Nevertheless, in 2014, a renewed effort was made to develop a combat laser system when Rafael Advanced Defence Systems Ltd (an Israeli company which designs and manufactures hi-tech defence systems) unveiled a new project for a laser defence complex called Karen Barzel or the ‘Iron Ray’. The Iron Ray laser complex was designed as a mobile system placed on a car chassis. This laser complex consisted of two large containers mounted on two trucks. It had a radar station for mapping the targets and employed a “high-powered solid laser to hit aerial targets”. It also had a command post for communicating with its subsystems. In due course, further research and development of the Iron Ray laser complex led to the creation of the Iron Beam.
Strengths and Limitations of the Iron Beam
The most significant advantage of using Iron Beam is its cost-effectiveness. As of now, a typical Hamas or Hezbollah rocket costs somewhere between 300-to-800 US dollars. On the other hand, Israel spends anywhere between 50,000 to 10,0000 US dollars to intercept and destroy these incoming rockets by using Iron Dome and other interceptor missiles. Compared to these conventional air-defence weapons, the cost of Iron Beam will be a mere 3.50 US dollars per interception. The stark cost disparity underscores the significant economic advantage that Iron Beam will have over conventional kinetic options.
Besides its relatively low cost, combat lasers can target and shoot an incoming projectile without making complex trajectory calculations. It is pertinent to mention that Israel’s layered air defence systems that use interceptor missiles are effective against long-range projectiles which follow predictable trajectories. However, it gets challenging for an air-defence system to track an incoming hostile projectile if launched from a very close range. If a hostile missile is launched from a nearby location, the interceptor only has a few seconds to respond. Such narrow margins can sometimes lead to unsuccessful interception. In such scenarios, the Iron Beam provides a critical, near-instantaneous response to neutralise aerial threats.
The other advantage of using a combat laser system is related to its recharge time. An air-defence battery, once used, takes a few hours to replenish and reload. During this interval, the area protected by the battery is rendered defenceless. In contrast, the laser shoots all the time. It requires no refills, thereby reducing logistical demands and minimising vulnerability.
Nevertheless, the Iron Beam complex also has its limitations. The system can be rendered ineffective due to inclement weather conditions, especially in low visibility or during heavy cloud cover. Israel plans to mount the system on an aircraft to negate its weather dependency and bypass the weather-related disruptions. Another drawback is its costly maintenance.

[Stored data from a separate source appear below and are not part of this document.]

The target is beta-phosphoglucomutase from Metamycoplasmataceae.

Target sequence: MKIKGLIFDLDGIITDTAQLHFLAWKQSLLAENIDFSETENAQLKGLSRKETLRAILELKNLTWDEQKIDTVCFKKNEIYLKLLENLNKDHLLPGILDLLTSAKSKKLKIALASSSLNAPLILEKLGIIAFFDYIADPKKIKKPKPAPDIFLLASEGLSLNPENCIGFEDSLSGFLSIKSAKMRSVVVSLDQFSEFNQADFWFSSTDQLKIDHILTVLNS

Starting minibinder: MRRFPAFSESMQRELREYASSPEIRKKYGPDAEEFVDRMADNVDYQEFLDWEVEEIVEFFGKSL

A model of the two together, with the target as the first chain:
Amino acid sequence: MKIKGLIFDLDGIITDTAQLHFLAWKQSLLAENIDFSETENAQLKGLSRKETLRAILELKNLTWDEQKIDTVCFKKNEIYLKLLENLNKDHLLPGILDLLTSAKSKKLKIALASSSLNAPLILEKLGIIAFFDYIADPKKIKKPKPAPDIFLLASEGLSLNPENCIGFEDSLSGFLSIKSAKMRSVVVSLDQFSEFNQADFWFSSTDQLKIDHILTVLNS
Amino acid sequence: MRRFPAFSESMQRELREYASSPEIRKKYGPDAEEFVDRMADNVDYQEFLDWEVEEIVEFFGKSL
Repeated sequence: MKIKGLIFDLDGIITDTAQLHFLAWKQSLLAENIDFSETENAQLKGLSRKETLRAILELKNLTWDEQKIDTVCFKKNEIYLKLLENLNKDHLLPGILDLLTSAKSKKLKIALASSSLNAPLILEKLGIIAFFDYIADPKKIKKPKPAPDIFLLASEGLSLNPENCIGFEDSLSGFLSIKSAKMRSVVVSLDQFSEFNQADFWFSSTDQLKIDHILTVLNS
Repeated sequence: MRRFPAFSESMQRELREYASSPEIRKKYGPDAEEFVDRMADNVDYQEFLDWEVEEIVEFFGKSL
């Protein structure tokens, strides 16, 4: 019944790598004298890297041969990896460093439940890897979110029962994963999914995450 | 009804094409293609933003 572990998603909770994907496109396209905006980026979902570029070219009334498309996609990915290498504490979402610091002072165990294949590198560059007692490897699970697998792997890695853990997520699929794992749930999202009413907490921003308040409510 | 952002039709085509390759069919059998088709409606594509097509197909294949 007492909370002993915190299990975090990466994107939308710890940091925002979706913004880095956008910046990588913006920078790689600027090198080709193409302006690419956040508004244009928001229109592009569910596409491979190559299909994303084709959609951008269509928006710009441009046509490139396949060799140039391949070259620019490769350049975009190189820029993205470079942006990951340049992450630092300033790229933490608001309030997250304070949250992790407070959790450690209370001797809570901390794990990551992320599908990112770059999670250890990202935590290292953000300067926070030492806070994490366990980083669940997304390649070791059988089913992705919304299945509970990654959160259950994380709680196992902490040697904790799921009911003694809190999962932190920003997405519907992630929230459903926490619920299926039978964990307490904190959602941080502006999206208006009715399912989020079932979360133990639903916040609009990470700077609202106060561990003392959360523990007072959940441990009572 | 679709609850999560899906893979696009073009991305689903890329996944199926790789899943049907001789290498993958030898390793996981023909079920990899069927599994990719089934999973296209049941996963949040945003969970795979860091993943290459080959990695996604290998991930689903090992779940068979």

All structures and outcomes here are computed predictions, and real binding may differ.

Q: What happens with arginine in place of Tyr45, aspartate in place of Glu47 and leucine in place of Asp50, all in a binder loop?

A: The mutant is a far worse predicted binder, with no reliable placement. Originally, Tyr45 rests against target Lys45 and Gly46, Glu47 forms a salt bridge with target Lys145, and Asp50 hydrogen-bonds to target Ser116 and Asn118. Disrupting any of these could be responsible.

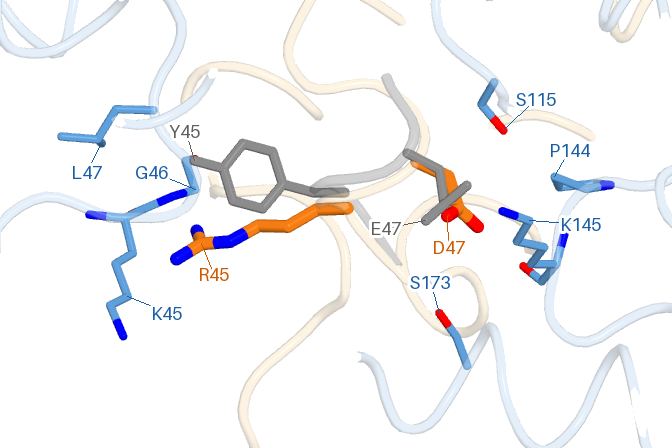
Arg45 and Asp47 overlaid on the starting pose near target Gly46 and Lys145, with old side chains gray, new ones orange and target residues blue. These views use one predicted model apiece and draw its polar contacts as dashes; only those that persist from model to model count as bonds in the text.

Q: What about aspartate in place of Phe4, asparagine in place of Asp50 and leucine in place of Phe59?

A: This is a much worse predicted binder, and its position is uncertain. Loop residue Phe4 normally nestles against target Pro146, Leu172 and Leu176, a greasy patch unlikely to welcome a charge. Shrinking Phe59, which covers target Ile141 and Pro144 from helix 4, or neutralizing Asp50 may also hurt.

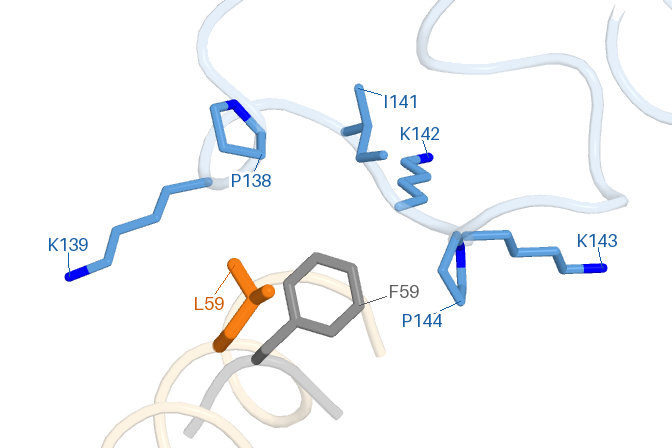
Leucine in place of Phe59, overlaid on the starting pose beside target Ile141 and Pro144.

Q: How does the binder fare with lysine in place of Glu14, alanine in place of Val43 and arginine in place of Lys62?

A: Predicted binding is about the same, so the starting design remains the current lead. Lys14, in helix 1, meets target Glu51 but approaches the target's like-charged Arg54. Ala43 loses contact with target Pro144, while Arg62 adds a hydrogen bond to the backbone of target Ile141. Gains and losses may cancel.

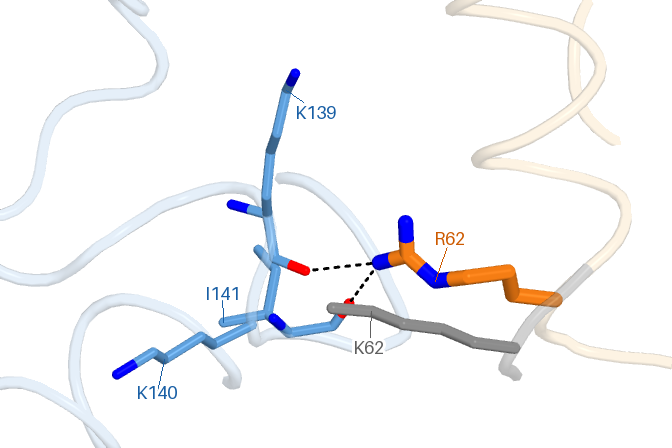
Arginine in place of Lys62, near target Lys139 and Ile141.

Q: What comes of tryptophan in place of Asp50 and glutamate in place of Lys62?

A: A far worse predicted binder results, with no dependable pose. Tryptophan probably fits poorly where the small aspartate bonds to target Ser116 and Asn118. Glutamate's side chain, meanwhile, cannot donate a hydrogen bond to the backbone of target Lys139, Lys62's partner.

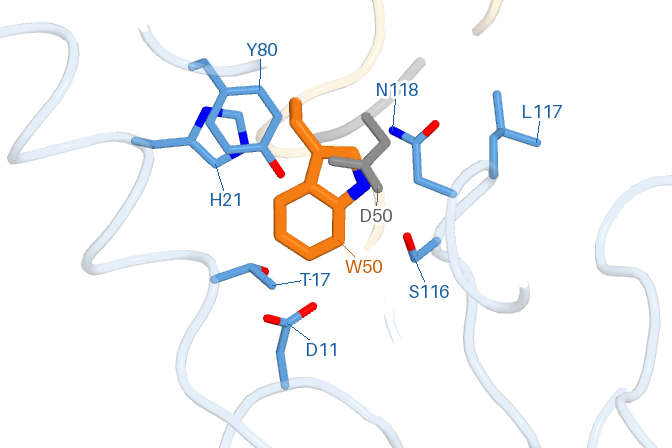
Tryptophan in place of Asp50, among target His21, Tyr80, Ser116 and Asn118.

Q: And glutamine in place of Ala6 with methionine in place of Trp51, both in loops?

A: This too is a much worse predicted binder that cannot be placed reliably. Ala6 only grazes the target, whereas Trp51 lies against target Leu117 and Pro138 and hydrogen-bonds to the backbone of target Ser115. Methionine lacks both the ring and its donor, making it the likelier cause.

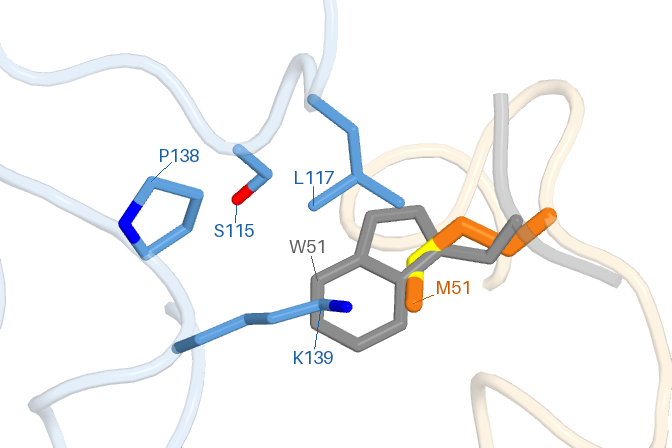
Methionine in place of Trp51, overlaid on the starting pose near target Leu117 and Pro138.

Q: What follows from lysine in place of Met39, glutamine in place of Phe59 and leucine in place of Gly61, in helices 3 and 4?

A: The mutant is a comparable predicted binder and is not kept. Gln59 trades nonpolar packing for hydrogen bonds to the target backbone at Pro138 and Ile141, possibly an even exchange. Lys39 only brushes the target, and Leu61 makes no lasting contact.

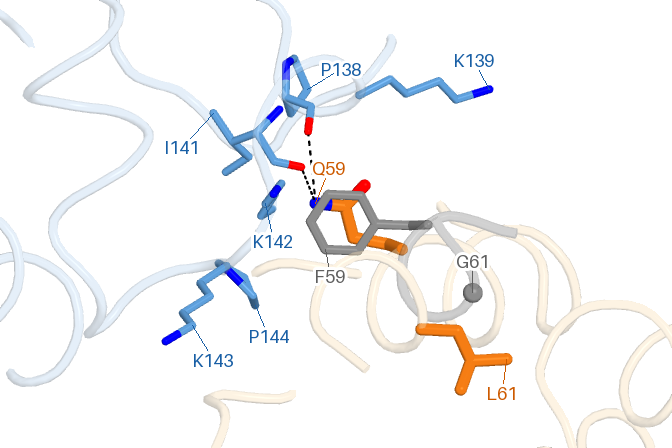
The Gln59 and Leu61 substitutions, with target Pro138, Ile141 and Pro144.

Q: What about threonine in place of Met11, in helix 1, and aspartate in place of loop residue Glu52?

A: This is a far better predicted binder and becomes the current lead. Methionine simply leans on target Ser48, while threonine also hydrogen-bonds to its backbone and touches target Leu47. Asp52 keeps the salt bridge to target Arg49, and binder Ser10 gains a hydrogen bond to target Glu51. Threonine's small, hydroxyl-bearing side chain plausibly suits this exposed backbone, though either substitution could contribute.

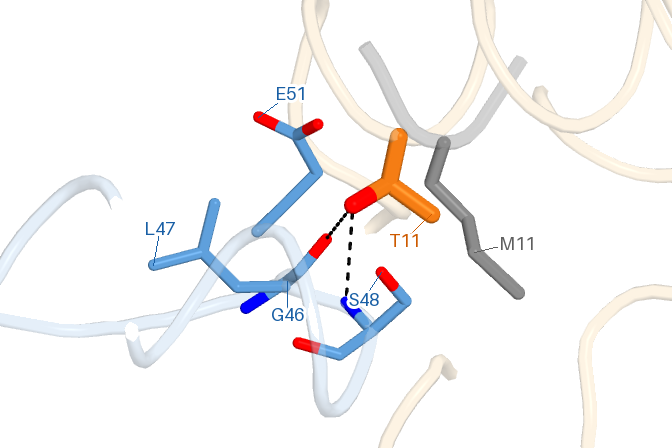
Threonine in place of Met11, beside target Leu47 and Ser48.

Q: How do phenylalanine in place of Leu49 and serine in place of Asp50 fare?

Despite being operationally cheaper than other air defence systems, the Iron Beam is very expensive to acquire and maintain.
Conclusion
The impact of the Iron Beam as a potential game-changer can only be determined once it is tested in actual combat. Nevertheless, there is no doubt that it will add muscle to Israel’s air defence capability and help counter the ever-increasing threats of rockets, drone swarms, as well as missiles and mortars. It will augment the overall capacity of Israel’s air defence by reducing operational costs and by addressing the gaps and vulnerabilities. The Iron Beam will increase accuracy as it is designed for precision hitting. It will also have some minor advantage over conventional air defence systems, as it will not require ammunition or reloading. However, laser weapons have a limited strategic range and cannot hit long-distance targets as far as hundreds of kilometres. Therefore, despite the cutting-edge technology and futuristic design, laser weapons are yet to evolve as an alternative for conventional air-defence systems. Instead, they will complement and strengthen the overall effectiveness of existing air-defence systems in active service.